== Segment start ==

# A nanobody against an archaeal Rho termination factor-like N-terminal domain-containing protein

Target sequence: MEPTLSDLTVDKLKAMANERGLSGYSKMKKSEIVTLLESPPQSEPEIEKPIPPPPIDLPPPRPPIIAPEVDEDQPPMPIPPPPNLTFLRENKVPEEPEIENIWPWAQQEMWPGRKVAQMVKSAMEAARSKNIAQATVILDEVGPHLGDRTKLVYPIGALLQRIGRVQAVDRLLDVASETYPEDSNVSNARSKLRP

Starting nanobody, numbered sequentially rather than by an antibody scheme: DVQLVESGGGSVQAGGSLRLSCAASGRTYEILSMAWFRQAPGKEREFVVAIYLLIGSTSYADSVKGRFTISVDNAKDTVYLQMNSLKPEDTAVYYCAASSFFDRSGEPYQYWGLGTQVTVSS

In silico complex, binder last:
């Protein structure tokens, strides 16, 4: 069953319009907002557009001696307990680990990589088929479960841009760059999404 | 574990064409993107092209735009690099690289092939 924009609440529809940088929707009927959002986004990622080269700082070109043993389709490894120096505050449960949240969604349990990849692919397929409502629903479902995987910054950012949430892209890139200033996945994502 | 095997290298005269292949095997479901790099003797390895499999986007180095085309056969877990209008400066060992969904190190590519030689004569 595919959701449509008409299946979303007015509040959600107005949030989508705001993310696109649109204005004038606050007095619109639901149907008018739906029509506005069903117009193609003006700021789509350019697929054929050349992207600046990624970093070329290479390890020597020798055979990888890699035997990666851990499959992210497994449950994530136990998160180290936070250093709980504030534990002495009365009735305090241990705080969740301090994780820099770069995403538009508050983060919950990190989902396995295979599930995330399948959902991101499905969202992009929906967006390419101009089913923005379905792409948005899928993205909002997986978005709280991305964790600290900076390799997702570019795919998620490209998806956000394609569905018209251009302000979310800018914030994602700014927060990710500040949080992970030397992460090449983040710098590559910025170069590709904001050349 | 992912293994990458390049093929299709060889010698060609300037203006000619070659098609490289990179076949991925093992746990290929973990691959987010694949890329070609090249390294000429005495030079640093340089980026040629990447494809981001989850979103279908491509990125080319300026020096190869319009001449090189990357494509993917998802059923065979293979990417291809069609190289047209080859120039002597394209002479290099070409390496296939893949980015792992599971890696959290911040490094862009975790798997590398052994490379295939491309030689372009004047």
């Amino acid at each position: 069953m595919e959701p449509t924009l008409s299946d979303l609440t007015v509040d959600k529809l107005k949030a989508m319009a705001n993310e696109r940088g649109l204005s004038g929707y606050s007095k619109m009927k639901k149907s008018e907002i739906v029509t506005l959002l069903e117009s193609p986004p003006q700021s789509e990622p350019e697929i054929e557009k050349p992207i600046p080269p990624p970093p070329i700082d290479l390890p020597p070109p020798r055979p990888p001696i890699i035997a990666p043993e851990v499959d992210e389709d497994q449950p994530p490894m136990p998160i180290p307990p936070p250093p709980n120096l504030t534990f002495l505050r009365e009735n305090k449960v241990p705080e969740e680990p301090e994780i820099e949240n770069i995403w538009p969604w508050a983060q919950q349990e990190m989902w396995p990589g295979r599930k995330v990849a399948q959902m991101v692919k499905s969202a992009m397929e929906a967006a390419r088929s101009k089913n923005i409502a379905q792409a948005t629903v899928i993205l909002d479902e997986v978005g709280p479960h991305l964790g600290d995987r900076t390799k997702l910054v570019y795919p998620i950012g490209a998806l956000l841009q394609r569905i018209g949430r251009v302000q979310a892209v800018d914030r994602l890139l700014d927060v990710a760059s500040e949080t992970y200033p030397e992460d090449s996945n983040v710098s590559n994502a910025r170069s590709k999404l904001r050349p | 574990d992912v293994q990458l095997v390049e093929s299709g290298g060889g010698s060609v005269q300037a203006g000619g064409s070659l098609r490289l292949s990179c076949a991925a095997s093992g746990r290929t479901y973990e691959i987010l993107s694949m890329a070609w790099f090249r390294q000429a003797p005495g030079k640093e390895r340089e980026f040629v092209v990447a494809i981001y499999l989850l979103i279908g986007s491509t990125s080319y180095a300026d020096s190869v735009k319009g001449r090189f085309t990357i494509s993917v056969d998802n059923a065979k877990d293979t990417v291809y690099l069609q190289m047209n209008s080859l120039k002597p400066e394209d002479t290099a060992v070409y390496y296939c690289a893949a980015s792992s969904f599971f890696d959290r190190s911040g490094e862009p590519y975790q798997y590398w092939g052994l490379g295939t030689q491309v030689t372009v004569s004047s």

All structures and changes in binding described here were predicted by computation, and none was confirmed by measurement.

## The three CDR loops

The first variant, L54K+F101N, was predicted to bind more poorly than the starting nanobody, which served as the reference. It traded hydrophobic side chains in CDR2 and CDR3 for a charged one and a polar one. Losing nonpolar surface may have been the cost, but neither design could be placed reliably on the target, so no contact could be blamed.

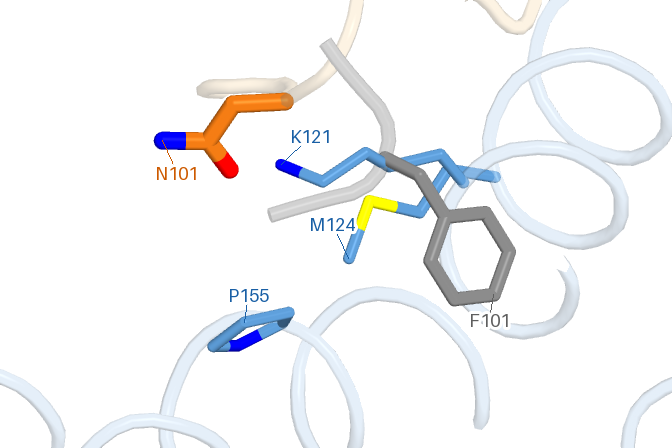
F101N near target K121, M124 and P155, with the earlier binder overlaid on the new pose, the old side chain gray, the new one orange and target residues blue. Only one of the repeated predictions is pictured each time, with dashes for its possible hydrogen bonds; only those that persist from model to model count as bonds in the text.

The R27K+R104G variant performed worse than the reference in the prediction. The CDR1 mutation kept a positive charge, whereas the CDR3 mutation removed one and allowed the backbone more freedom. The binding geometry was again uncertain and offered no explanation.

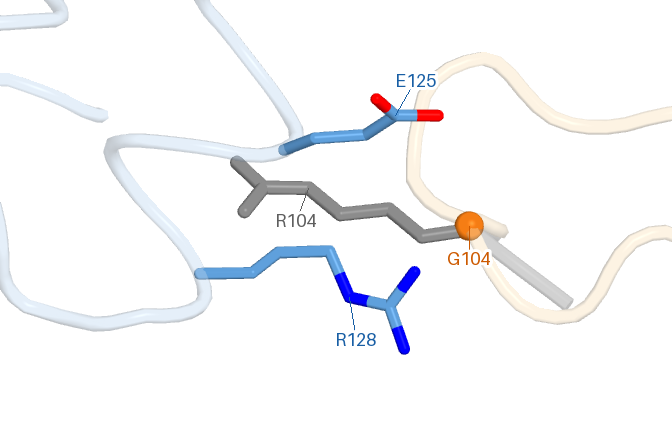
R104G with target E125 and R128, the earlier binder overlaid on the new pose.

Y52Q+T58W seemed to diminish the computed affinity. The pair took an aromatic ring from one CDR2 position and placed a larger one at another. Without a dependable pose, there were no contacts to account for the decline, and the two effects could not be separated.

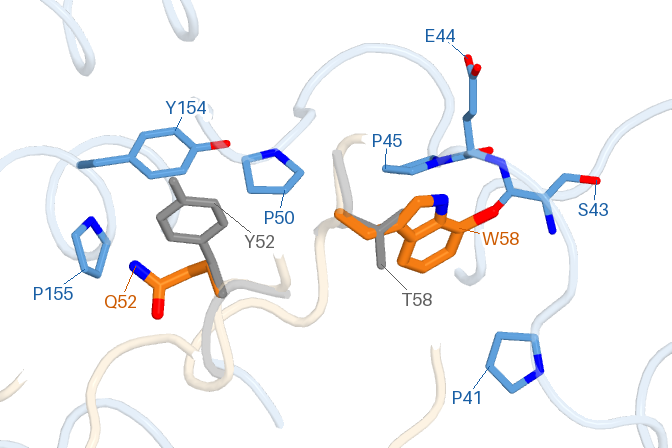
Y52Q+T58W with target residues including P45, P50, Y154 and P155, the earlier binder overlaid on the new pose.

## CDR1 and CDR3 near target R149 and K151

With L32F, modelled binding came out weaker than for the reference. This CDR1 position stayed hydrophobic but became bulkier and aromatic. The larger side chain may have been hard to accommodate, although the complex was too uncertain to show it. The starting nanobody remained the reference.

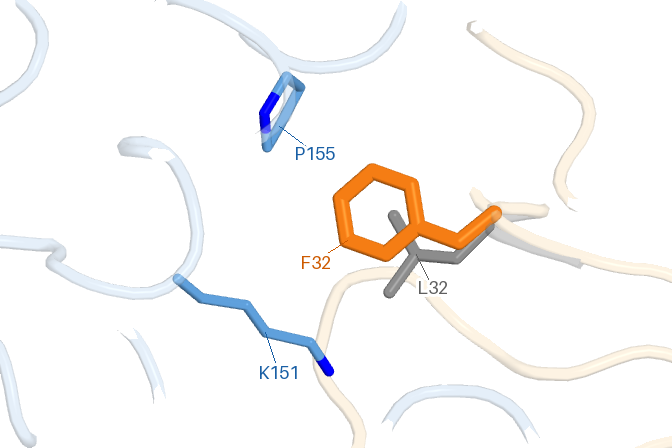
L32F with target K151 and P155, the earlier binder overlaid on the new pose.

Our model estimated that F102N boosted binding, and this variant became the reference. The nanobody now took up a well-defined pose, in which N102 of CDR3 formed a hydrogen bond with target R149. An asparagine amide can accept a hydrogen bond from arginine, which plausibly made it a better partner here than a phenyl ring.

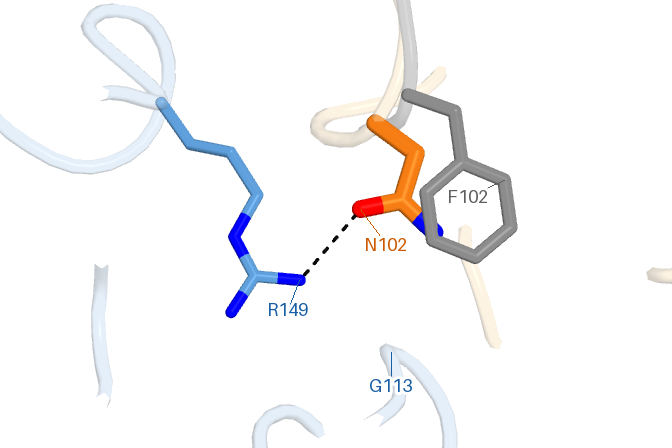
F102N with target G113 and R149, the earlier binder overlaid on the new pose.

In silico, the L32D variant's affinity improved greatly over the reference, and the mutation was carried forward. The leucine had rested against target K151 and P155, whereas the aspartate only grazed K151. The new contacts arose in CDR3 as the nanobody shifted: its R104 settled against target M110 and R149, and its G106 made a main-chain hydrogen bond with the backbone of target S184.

== Segment end ==

▸ ACTIVITY:
In the listing above, the required lines run from the line with "Y52Q+T58W with target" through the line with "L32F with target". Output exactly those lines, omitting pictures.

▸ PROBLEM SOLUTION:
Y52Q+T58W with target residues including P45, P50, Y154 and P155, the earlier binder overlaid on the new pose.

## CDR1 and CDR3 near target R149 and K151

With L32F, modelled binding came out weaker than for the reference. This CDR1 position stayed hydrophobic but became bulkier and aromatic. The larger side chain may have been hard to accommodate, although the complex was too uncertain to show it. The starting nanobody remained the reference.

L32F with target K151 and P155, the earlier binder overlaid on the new pose.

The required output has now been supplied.